**TASK ITEM**
Your job is to return each record exactly, minus any pictures.

**GIVEN RECORDS**

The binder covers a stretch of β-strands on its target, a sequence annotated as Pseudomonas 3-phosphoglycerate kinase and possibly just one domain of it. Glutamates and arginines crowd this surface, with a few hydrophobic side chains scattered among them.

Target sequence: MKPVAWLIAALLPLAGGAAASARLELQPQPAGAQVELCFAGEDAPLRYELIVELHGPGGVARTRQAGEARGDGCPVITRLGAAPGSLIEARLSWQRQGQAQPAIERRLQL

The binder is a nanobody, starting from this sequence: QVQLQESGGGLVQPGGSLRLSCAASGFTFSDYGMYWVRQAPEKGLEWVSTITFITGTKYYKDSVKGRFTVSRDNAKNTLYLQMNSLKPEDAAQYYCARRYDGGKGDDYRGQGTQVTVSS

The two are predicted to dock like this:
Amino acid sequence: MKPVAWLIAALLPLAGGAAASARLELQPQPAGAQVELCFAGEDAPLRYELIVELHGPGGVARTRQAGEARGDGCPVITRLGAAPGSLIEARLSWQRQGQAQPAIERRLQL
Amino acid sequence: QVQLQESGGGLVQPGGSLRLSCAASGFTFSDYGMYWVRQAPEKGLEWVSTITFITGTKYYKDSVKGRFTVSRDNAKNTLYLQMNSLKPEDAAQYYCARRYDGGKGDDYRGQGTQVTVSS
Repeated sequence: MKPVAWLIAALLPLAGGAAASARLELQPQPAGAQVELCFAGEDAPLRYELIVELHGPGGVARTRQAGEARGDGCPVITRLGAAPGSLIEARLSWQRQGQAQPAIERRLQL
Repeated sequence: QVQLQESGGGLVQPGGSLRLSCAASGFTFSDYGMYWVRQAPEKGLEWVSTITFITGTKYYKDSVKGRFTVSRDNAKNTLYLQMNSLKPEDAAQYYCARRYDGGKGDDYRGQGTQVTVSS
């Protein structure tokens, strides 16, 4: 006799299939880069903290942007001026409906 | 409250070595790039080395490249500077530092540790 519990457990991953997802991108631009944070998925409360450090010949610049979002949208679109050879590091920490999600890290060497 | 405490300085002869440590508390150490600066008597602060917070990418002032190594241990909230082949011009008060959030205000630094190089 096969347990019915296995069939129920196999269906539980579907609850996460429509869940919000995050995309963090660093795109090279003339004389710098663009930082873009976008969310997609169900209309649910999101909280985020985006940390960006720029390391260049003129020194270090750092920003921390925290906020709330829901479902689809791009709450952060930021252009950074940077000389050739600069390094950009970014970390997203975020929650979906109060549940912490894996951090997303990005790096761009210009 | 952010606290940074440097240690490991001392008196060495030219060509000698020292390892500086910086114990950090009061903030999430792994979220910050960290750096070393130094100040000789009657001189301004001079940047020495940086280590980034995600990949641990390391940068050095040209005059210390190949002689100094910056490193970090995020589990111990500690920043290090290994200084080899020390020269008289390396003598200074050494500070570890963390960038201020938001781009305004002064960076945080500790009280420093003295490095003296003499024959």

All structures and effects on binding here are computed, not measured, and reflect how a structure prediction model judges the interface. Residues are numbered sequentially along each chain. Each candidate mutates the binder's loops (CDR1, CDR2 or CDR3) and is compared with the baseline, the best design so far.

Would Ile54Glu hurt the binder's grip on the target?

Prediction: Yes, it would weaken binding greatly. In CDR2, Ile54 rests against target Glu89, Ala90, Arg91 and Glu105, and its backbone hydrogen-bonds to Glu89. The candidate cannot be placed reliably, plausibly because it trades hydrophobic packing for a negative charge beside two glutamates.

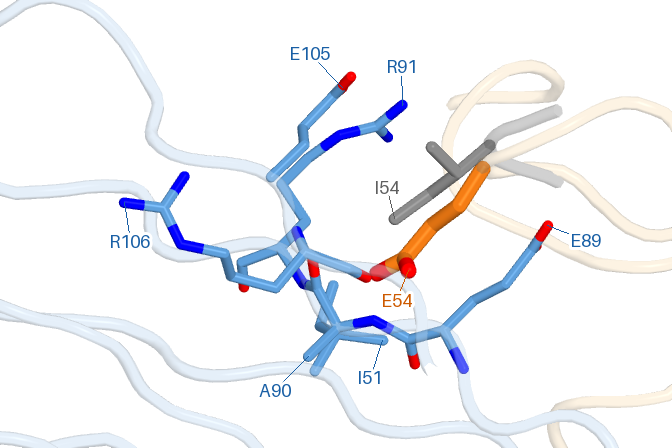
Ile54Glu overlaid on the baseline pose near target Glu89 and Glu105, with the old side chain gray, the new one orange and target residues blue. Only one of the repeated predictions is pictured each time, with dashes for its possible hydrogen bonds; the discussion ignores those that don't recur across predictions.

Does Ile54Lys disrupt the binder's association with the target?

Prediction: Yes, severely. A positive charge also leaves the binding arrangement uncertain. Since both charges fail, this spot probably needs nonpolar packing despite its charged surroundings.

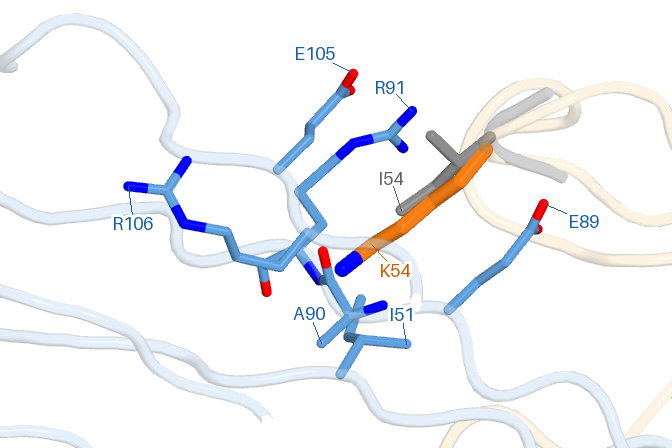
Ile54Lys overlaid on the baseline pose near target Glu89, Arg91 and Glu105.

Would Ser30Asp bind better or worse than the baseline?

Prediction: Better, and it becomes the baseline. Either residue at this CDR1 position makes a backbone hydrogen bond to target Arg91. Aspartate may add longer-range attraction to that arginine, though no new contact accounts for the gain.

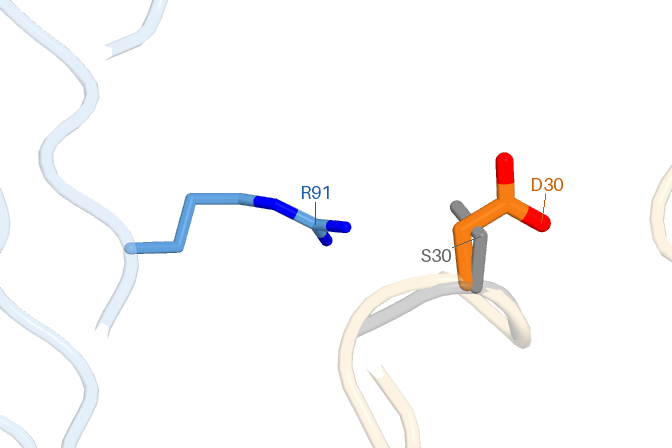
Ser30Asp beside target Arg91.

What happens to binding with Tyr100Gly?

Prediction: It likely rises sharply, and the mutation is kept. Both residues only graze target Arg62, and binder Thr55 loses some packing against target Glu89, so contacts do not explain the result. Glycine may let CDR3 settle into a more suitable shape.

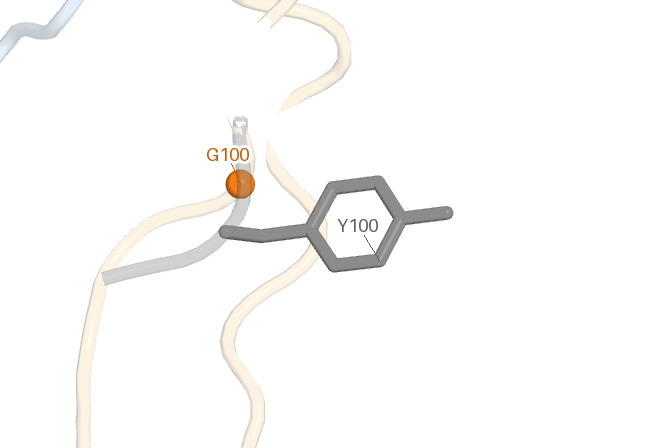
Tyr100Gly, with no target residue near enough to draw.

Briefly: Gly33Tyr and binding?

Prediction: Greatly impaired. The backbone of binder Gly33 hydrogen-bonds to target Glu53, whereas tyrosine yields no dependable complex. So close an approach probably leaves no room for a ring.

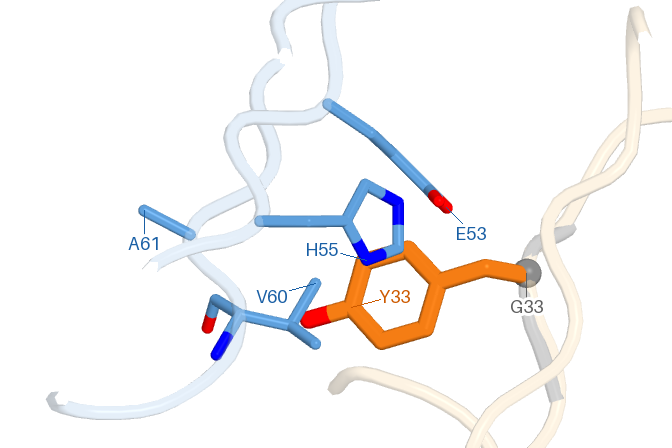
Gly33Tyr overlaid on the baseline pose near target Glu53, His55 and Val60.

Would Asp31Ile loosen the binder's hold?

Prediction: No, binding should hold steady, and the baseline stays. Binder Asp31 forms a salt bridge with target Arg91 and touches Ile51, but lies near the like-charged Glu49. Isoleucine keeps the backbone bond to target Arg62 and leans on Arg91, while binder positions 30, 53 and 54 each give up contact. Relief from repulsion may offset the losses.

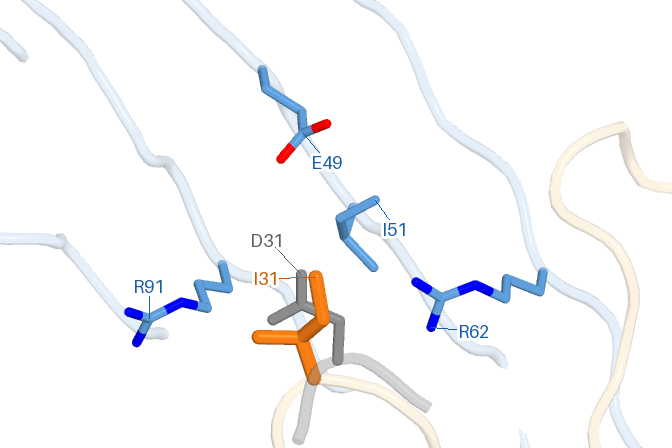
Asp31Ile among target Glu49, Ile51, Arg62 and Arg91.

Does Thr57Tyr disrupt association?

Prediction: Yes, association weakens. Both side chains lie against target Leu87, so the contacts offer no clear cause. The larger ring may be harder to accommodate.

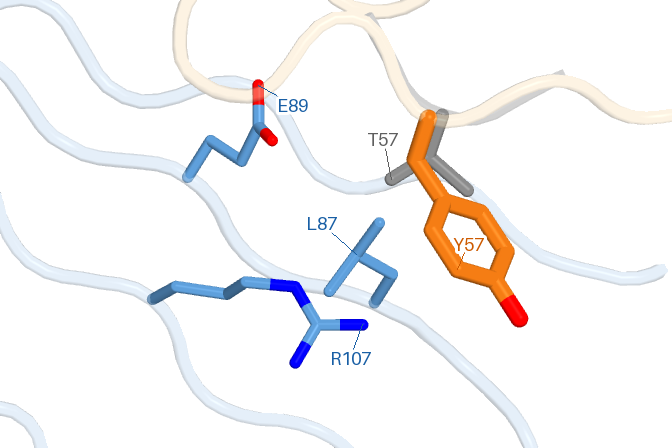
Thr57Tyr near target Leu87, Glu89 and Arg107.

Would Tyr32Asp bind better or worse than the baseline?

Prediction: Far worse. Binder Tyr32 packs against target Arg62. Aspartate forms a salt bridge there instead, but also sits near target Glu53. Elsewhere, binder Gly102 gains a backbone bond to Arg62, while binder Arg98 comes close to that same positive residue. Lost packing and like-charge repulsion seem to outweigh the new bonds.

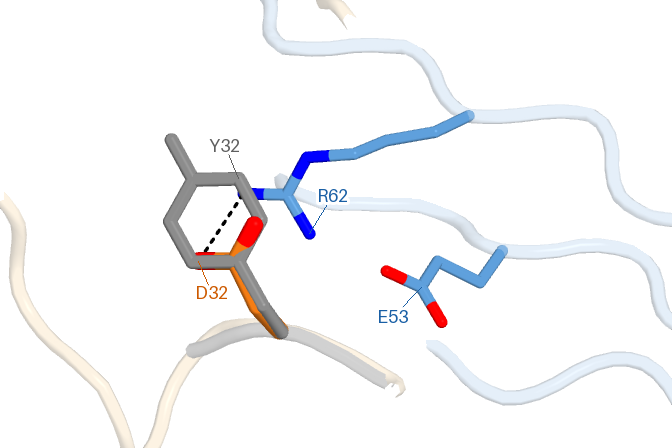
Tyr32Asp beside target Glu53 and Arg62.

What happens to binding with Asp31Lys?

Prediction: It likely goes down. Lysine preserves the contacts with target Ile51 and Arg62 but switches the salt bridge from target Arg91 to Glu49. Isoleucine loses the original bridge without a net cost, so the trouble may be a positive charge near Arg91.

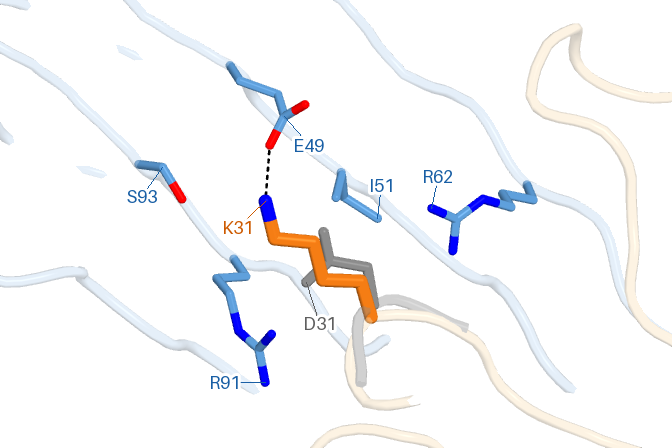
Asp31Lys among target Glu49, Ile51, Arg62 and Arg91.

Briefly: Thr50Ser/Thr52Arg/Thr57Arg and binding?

**EXERCISE RESULT**
The binder covers a stretch of β-strands on its target, a sequence annotated as Pseudomonas 3-phosphoglycerate kinase and possibly just one domain of it. Glutamates and arginines crowd this surface, with a few hydrophobic side chains scattered among them.

Target sequence: MKPVAWLIAALLPLAGGAAASARLELQPQPAGAQVELCFAGEDAPLRYELIVELHGPGGVARTRQAGEARGDGCPVITRLGAAPGSLIEARLSWQRQGQAQPAIERRLQL

The binder is a nanobody, starting from this sequence: QVQLQESGGGLVQPGGSLRLSCAASGFTFSDYGMYWVRQAPEKGLEWVSTITFITGTKYYKDSVKGRFTVSRDNAKNTLYLQMNSLKPEDAAQYYCARRYDGGKGDDYRGQGTQVTVSS

The two are predicted to dock like this:
Amino acid sequence: MKPVAWLIAALLPLAGGAAASARLELQPQPAGAQVELCFAGEDAPLRYELIVELHGPGGVARTRQAGEARGDGCPVITRLGAAPGSLIEARLSWQRQGQAQPAIERRLQL
Amino acid sequence: QVQLQESGGGLVQPGGSLRLSCAASGFTFSDYGMYWVRQAPEKGLEWVSTITFITGTKYYKDSVKGRFTVSRDNAKNTLYLQMNSLKPEDAAQYYCARRYDGGKGDDYRGQGTQVTVSS
Repeated sequence: MKPVAWLIAALLPLAGGAAASARLELQPQPAGAQVELCFAGEDAPLRYELIVELHGPGGVARTRQAGEARGDGCPVITRLGAAPGSLIEARLSWQRQGQAQPAIERRLQL
Repeated sequence: QVQLQESGGGLVQPGGSLRLSCAASGFTFSDYGMYWVRQAPEKGLEWVSTITFITGTKYYKDSVKGRFTVSRDNAKNTLYLQMNSLKPEDAAQYYCARRYDGGKGDDYRGQGTQVTVSS
């Protein structure tokens, strides 16, 4: 006799299939880069903290942007001026409906 | 409250070595790039080395490249500077530092540790 519990457990991953997802991108631009944070998925409360450090010949610049979002949208679109050879590091920490999600890290060497 | 405490300085002869440590508390150490600066008597602060917070990418002032190594241990909230082949011009008060959030205000630094190089 096969347990019915296995069939129920196999269906539980579907609850996460429509869940919000995050995309963090660093795109090279003339004389710098663009930082873009976008969310997609169900209309649910999101909280985020985006940390960006720029390391260049003129020194270090750092920003921390925290906020709330829901479902689809791009709450952060930021252009950074940077000389050739600069390094950009970014970390997203975020929650979906109060549940912490894996951090997303990005790096761009210009 | 952010606290940074440097240690490991001392008196060495030219060509000698020292390892500086910086114990950090009061903030999430792994979220910050960290750096070393130094100040000789009657001189301004001079940047020495940086280590980034995600990949641990390391940068050095040209005059210390190949002689100094910056490193970090995020589990111990500690920043290090290994200084080899020390020269008289390396003598200074050494500070570890963390960038201020938001781009305004002064960076945080500790009280420093003295490095003296003499024959």

All structures and effects on binding here are computed, not measured, and reflect how a structure prediction model judges the interface. Residues are numbered sequentially along each chain. Each candidate mutates the binder's loops (CDR1, CDR2 or CDR3) and is compared with the baseline, the best design so far.

Would Ile54Glu hurt the binder's grip on the target?

Prediction: Yes, it would weaken binding greatly. In CDR2, Ile54 rests against target Glu89, Ala90, Arg91 and Glu105, and its backbone hydrogen-bonds to Glu89. The candidate cannot be placed reliably, plausibly because it trades hydrophobic packing for a negative charge beside two glutamates.

Ile54Glu overlaid on the baseline pose near target Glu89 and Glu105, with the old side chain gray, the new one orange and target residues blue. Only one of the repeated predictions is pictured each time, with dashes for its possible hydrogen bonds; the discussion ignores those that don't recur across predictions.

Does Ile54Lys disrupt the binder's association with the target?

Prediction: Yes, severely. A positive charge also leaves the binding arrangement uncertain. Since both charges fail, this spot probably needs nonpolar packing despite its charged surroundings.

Ile54Lys overlaid on the baseline pose near target Glu89, Arg91 and Glu105.

Would Ser30Asp bind better or worse than the baseline?

Prediction: Better, and it becomes the baseline. Either residue at this CDR1 position makes a backbone hydrogen bond to target Arg91. Aspartate may add longer-range attraction to that arginine, though no new contact accounts for the gain.

Ser30Asp beside target Arg91.

What happens to binding with Tyr100Gly?

Prediction: It likely rises sharply, and the mutation is kept. Both residues only graze target Arg62, and binder Thr55 loses some packing against target Glu89, so contacts do not explain the result. Glycine may let CDR3 settle into a more suitable shape.

Tyr100Gly, with no target residue near enough to draw.

Briefly: Gly33Tyr and binding?

Prediction: Greatly impaired. The backbone of binder Gly33 hydrogen-bonds to target Glu53, whereas tyrosine yields no dependable complex. So close an approach probably leaves no room for a ring.

Gly33Tyr overlaid on the baseline pose near target Glu53, His55 and Val60.

Would Asp31Ile loosen the binder's hold?

Prediction: No, binding should hold steady, and the baseline stays. Binder Asp31 forms a salt bridge with target Arg91 and touches Ile51, but lies near the like-charged Glu49. Isoleucine keeps the backbone bond to target Arg62 and leans on Arg91, while binder positions 30, 53 and 54 each give up contact. Relief from repulsion may offset the losses.

Asp31Ile among target Glu49, Ile51, Arg62 and Arg91.

Does Thr57Tyr disrupt association?

Prediction: Yes, association weakens. Both side chains lie against target Leu87, so the contacts offer no clear cause. The larger ring may be harder to accommodate.

Thr57Tyr near target Leu87, Glu89 and Arg107.

Would Tyr32Asp bind better or worse than the baseline?

Prediction: Far worse. Binder Tyr32 packs against target Arg62. Aspartate forms a salt bridge there instead, but also sits near target Glu53. Elsewhere, binder Gly102 gains a backbone bond to Arg62, while binder Arg98 comes close to that same positive residue. Lost packing and like-charge repulsion seem to outweigh the new bonds.

Tyr32Asp beside target Glu53 and Arg62.

What happens to binding with Asp31Lys?

Prediction: It likely goes down. Lysine preserves the contacts with target Ile51 and Arg62 but switches the salt bridge from target Arg91 to Glu49. Isoleucine loses the original bridge without a net cost, so the trouble may be a positive charge near Arg91.

Asp31Lys among target Glu49, Ile51, Arg62 and Arg91.

Briefly: Thr50Ser/Thr52Arg/Thr57Arg and binding?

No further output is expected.